There is no government filing fee to obtain the EPPA poster—it is provided free by the U.S. Department of Labor. Your only cost is printing and materials (typically under $10 for a standard 11×17" laminated poster). Per the Department of Labor's guidance, the poster must be displayed in a conspicuous location where employees can easily read it. Not legal advice—verify poster requirements with the U.S. Department of Labor.
Yes—the EPPA poster is not location-specific and does not require reissuance or amendment when you relocate. You simply reprint and display the same poster at your new restaurant location. However, if your business structure changes (e.g., you form an Articles of Organization (LLC) or Articles of Incorporation (Corporation)), verify that your employment compliance documents align with your updated entity structure.

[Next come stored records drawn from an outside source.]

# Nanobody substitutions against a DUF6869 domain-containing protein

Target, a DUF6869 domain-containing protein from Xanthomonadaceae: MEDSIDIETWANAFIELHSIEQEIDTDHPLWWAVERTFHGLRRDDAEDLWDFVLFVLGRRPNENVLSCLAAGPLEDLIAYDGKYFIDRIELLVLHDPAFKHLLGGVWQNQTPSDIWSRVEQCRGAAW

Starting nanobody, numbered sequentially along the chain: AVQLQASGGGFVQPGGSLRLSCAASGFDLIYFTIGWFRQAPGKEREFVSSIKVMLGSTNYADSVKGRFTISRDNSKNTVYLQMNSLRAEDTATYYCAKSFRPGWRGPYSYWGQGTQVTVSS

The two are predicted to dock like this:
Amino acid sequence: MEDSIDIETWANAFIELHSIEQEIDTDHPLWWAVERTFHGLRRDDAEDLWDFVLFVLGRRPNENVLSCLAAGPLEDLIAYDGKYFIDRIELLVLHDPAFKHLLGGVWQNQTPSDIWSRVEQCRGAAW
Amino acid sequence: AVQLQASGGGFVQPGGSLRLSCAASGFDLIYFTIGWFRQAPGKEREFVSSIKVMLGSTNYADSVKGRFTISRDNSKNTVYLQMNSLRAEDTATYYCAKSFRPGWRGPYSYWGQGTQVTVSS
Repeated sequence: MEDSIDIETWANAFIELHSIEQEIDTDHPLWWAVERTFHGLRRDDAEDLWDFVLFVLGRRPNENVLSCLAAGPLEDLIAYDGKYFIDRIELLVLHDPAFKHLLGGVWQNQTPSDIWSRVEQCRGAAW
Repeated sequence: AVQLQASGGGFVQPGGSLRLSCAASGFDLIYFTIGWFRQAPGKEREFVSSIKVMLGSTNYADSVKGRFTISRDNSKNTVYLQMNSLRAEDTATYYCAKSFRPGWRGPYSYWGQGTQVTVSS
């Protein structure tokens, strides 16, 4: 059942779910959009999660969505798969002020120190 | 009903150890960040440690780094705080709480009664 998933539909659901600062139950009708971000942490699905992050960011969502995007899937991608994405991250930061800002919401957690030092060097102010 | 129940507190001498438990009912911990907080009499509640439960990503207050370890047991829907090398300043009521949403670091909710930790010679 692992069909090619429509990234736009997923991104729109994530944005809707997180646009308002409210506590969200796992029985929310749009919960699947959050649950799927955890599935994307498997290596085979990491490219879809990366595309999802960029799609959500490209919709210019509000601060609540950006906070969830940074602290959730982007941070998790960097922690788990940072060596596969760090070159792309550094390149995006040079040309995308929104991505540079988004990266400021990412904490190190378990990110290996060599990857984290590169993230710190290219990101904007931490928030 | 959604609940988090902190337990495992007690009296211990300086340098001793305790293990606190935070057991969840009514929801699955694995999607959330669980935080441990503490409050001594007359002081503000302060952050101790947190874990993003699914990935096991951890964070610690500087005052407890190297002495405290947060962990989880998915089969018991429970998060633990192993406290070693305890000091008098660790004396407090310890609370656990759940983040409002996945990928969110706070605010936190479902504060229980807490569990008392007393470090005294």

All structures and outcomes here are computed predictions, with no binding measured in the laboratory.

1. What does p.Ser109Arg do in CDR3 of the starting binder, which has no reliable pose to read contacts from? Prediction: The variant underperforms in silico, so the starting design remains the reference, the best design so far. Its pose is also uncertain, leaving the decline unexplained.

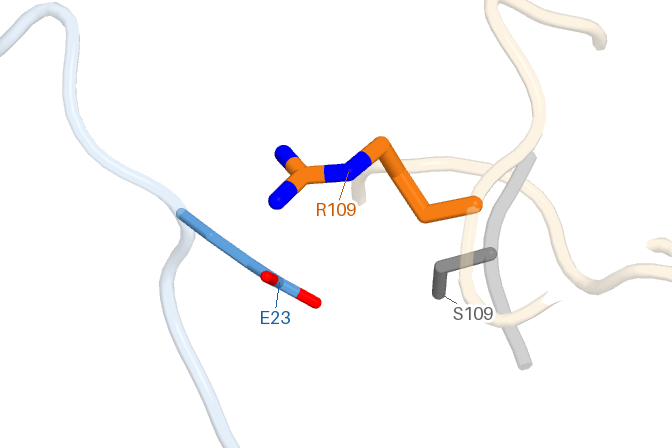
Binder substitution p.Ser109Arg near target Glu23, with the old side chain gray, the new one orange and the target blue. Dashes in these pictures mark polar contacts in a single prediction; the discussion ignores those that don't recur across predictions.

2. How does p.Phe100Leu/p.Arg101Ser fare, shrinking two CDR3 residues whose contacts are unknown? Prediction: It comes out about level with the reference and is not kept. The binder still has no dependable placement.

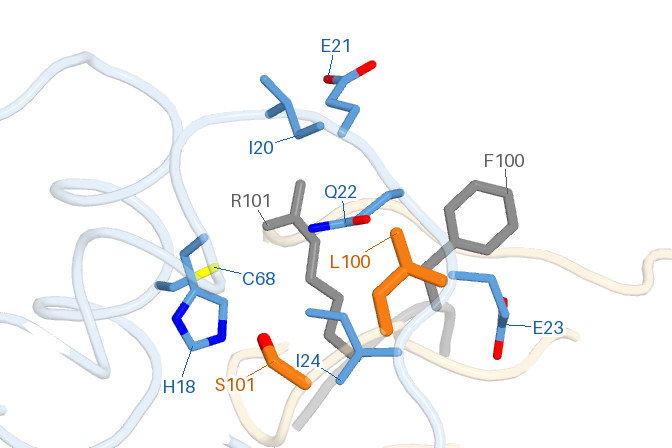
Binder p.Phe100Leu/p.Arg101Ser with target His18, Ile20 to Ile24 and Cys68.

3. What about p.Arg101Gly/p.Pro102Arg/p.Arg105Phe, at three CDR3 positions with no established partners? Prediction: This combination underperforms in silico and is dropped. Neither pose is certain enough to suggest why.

The EPPA poster does not require renewal. The poster language is federal and remains unchanged annually. However, you must ensure your posted copy remains legible and visible to all employees—replace it if it becomes faded, torn, or obscured. The U.S. Department of Labor updates the poster only if federal law changes; ApronPrep will notify you of any updates to labor law requirements.
Health inspectors and DOL compliance officers check that the EPPA poster is displayed in a location where current and prospective employees can easily see it—typically near the time clock, employee break room, or main office. If the poster is missing, damaged, or not visible, the inspector will cite a violation and typically give you 5–10 business days to display a corrected copy. Failure to post the required poster can result in DOL citations; compliance is also verified during audits for other federal requirements like E-Verify Enrollment, so maintain a current, legible copy at all times.
This guide is generated from ApronPrep's compliance dossier system, which uses 53 parallel AI authority experts to discover requirements, then downloads actual forms and generates field-level intelligence for each one.
Our data is verified against official government sources and updated when regulatory changes are detected. If you find an error, please report it — accuracy is our core commitment.